Write a program that prints all the valid anagrams of user-entered words.
Text: 7.1 - 7.2
Concepts: Maps, sets.
Your program should take the name of a dictionary file as a command line argument. This way, the user can easily specify a different dictionary to use each time the program is run. The dictionary file should contain a list of words, one per line.
If no command line argument is given, it is up to you on what to do. You could either try to load a default dictionary file (which may not be present) and/or print an error/usage message. Your program should not crash, though.
Once the program starts, repeatedly ask the user to enter a word. Then print out all of the valid anagrams of that word in alphabetical order. You may print them one per line or in a comma-separated list. A "valid anagram" is a word the contains all of the letters in the user's word and that appears in the current dictionary. Note that the user's input does not itself need to be a valid word in the dictionary.
The program should end when the user enters a blank line.
Your program should be case-insensitive. To do this, I recommend that you simply lowercase all dictionary words and all user input as you read them in.
The program should operate efficiently. There should be no noticeable lag time when finding all of the legal anagrams for a given input, even for a long word or a large dictionary.
For testing purposes, I recommend you download the ENABLE dictionary. (This is basically the same dictionary that is used by the Words with Friends game.)

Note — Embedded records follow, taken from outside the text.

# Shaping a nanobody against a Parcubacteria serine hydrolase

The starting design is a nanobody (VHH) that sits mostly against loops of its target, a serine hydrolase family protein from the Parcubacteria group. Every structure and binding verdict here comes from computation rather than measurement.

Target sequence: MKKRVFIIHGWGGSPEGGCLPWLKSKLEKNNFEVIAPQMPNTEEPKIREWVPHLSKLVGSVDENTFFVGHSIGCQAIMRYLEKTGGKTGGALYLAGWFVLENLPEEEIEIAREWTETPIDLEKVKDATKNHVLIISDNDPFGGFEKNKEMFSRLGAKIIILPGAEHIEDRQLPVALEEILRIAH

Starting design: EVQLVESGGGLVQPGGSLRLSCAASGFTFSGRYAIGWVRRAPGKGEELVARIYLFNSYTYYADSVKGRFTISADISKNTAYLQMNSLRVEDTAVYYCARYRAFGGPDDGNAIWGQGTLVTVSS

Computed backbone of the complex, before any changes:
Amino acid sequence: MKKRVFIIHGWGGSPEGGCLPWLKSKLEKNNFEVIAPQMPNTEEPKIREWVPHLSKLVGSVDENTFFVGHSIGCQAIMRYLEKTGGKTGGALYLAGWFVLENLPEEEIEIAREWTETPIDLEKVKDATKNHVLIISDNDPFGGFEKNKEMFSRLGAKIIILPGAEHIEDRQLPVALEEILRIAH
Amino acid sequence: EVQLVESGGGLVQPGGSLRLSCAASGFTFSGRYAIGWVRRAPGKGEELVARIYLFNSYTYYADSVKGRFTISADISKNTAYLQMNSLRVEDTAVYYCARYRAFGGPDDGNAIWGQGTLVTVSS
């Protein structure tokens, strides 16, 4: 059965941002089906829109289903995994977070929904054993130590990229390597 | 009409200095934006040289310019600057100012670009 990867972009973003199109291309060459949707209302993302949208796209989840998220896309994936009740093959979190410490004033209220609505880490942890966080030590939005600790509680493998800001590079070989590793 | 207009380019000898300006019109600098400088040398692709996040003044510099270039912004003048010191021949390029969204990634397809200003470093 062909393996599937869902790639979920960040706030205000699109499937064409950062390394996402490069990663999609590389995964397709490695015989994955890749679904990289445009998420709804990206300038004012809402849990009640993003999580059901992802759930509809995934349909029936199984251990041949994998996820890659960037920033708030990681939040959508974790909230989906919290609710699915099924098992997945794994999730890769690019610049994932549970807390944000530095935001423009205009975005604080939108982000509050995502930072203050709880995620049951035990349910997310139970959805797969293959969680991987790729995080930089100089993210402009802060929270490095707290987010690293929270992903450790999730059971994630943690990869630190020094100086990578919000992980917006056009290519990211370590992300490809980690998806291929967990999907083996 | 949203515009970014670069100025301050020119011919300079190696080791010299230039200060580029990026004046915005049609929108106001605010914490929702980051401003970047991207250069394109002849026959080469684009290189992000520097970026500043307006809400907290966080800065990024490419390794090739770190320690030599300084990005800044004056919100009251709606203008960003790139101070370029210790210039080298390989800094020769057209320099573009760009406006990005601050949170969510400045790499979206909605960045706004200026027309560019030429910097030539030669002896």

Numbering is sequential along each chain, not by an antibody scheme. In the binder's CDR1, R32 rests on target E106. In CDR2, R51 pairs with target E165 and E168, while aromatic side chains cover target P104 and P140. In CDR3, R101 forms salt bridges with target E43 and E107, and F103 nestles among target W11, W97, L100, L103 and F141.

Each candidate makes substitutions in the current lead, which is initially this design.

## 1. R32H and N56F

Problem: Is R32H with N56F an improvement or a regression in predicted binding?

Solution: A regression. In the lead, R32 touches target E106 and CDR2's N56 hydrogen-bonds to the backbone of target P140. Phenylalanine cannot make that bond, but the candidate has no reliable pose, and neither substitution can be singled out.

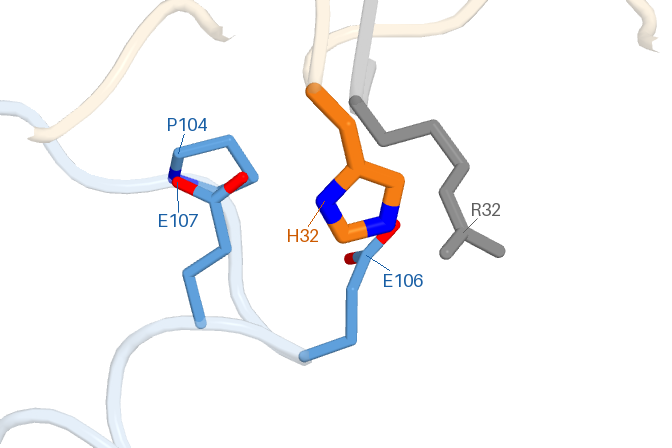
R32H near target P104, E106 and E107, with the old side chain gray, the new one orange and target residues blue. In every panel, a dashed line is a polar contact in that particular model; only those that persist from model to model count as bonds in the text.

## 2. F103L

A11> java ZtomaszeA11 Anagram-Finder! You did not enter a filename as a command line argument. Example: java ZtomaszeA11 mydict.txt A11> java ZtomaszeA11 ENABLE.txt Anagram-Finder! Enter a word (or nothing to quit): team Anagrams of 'team': [mate, meat, meta, tame, team] Enter a word (or nothing to quit): mister Anagrams of 'mister': [merits, mister, miters, mitres, remits, smiter, timers] Enter a word (or nothing to quit): Anderson No anagrams found for 'anderson'. Enter a word (or nothing to quit): Neo Anagrams of 'neo': [eon, one] Enter a word (or nothing to quit): what Anagrams of 'what': [thaw, what] Enter a word (or nothing to quit): MatriX Anagrams of 'matrix': [matrix] Enter a word (or nothing to quit): multiplication Anagrams of 'multiplication': [multiplication] Enter a word (or nothing to quit): Goodbye!

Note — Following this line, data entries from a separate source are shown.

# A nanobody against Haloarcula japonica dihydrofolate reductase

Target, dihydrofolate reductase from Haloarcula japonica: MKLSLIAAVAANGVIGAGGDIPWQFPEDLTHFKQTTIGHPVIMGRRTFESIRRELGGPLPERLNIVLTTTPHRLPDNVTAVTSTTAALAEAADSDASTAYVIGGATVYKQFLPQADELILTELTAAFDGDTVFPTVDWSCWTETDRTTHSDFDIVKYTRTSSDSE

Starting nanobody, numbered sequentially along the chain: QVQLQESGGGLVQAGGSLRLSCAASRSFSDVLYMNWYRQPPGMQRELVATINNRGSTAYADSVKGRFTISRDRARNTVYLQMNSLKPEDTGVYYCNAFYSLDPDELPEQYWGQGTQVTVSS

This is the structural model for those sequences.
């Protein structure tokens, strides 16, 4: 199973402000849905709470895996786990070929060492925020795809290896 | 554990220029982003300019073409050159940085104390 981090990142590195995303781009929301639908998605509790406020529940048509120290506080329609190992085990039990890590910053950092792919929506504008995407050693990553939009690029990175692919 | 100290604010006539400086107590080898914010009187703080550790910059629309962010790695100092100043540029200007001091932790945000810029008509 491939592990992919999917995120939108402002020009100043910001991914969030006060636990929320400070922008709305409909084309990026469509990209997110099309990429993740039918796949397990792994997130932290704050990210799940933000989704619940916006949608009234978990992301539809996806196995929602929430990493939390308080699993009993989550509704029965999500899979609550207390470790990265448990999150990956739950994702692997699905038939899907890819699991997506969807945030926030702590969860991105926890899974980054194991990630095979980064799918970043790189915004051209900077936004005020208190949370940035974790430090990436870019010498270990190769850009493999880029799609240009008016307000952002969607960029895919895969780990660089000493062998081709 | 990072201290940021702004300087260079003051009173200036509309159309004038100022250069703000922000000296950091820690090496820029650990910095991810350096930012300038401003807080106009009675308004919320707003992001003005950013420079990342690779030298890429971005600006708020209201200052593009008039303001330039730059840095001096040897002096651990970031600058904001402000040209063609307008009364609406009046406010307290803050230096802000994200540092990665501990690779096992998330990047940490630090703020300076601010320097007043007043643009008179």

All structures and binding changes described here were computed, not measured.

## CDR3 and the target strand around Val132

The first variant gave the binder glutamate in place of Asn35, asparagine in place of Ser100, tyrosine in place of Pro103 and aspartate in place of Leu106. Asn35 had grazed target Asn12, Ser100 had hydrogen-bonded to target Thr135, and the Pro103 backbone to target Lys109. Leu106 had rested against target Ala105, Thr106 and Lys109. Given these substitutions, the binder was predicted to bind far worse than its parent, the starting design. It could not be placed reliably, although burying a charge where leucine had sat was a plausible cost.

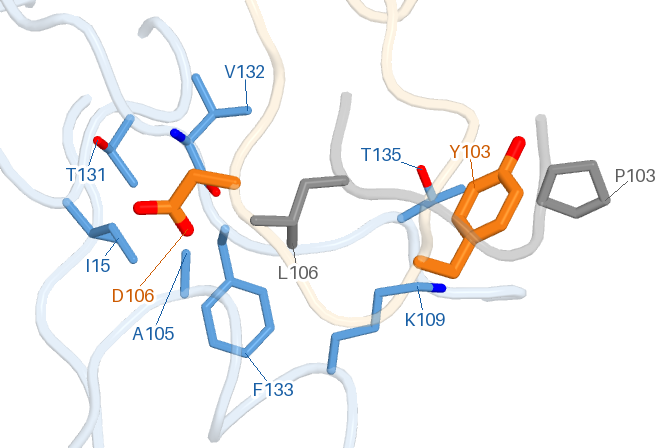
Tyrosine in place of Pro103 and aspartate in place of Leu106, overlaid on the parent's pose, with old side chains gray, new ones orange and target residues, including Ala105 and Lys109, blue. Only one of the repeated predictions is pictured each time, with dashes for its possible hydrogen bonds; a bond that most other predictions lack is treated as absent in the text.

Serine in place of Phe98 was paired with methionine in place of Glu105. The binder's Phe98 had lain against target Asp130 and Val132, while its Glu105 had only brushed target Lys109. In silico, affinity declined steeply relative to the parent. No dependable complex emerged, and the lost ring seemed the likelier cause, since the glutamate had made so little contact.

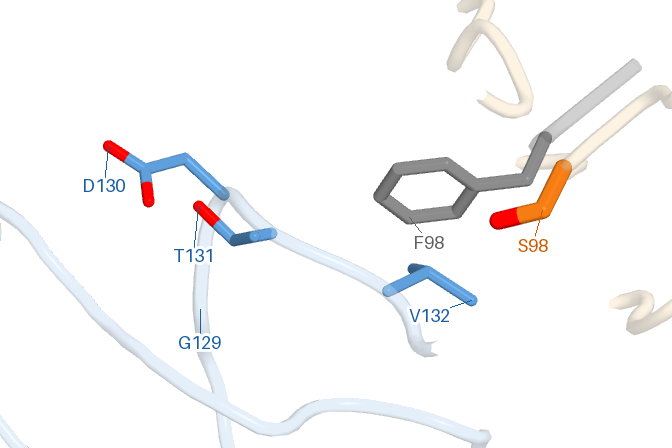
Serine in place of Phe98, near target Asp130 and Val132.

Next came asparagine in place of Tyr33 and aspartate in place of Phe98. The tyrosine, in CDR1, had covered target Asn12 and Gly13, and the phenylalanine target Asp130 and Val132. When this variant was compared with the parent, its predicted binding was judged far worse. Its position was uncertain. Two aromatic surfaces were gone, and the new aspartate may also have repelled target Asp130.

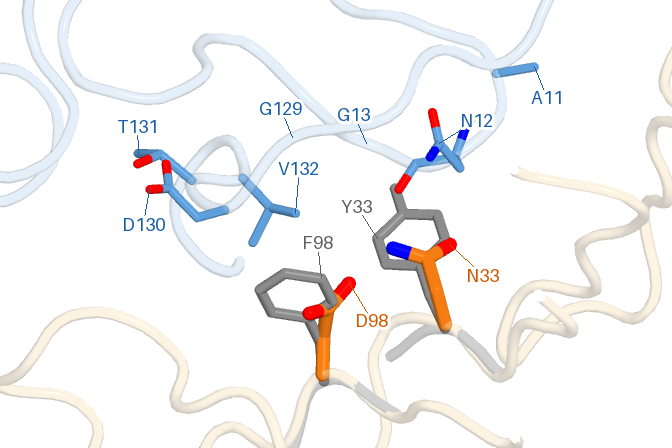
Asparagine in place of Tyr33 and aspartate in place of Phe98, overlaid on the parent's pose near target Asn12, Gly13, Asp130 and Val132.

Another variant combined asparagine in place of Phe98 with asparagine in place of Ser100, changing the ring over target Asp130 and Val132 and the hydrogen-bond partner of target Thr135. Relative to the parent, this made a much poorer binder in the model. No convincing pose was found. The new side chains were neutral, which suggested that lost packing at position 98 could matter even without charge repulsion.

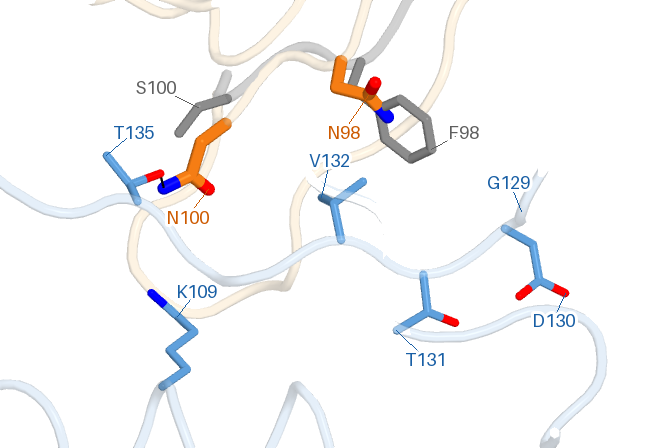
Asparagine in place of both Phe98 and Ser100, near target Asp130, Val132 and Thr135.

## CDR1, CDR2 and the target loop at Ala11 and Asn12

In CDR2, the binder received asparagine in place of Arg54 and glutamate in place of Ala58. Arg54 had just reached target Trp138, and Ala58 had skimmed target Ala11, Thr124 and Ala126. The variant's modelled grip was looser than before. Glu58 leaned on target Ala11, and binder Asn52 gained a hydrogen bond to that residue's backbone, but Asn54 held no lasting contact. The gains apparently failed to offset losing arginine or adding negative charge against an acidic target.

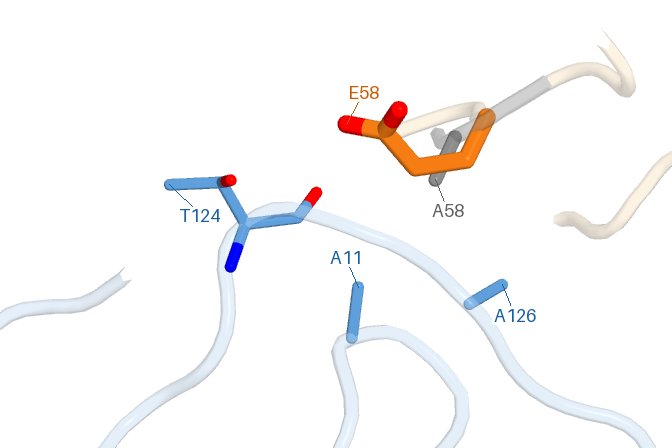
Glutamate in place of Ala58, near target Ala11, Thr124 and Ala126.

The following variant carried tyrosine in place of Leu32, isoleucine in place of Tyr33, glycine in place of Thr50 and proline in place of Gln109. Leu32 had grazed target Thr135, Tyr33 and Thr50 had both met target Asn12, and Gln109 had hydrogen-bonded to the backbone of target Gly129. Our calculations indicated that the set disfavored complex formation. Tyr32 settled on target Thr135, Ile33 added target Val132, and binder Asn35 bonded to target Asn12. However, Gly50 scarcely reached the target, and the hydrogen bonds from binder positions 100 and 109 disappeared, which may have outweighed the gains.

Upload your UsernameA11.java file to Tamarin. (If you want to write any extra helper classes, you can remove the public from them and paste them at the end of your UsernameA11.java file.) Note that you are not submitting a dictionary file; Tamarin will provide its own.
Remember to follow the course coding standards on all assignments.
There are two problems to tackle here. Think about them on your own a bit first, but you can then highlight the hints below for more help.
The first problem is finding whether a particular word is in the dictionary. If there are n words in the dictionary, you should now know how to store and lookup a word much faster than O(n) time.
The other task is to find the valid anagrams. Producing all anagrams of a word of length k would mean generating k! possible permutations. This is an exponential growth rate, with over 6 billion permutations for a 13-letter word like embellishment (if treating the duplicate es and ls as unique letters). There are only about 40 million permutations of exponential, but that is still more than you might want to lookup. You could do much better.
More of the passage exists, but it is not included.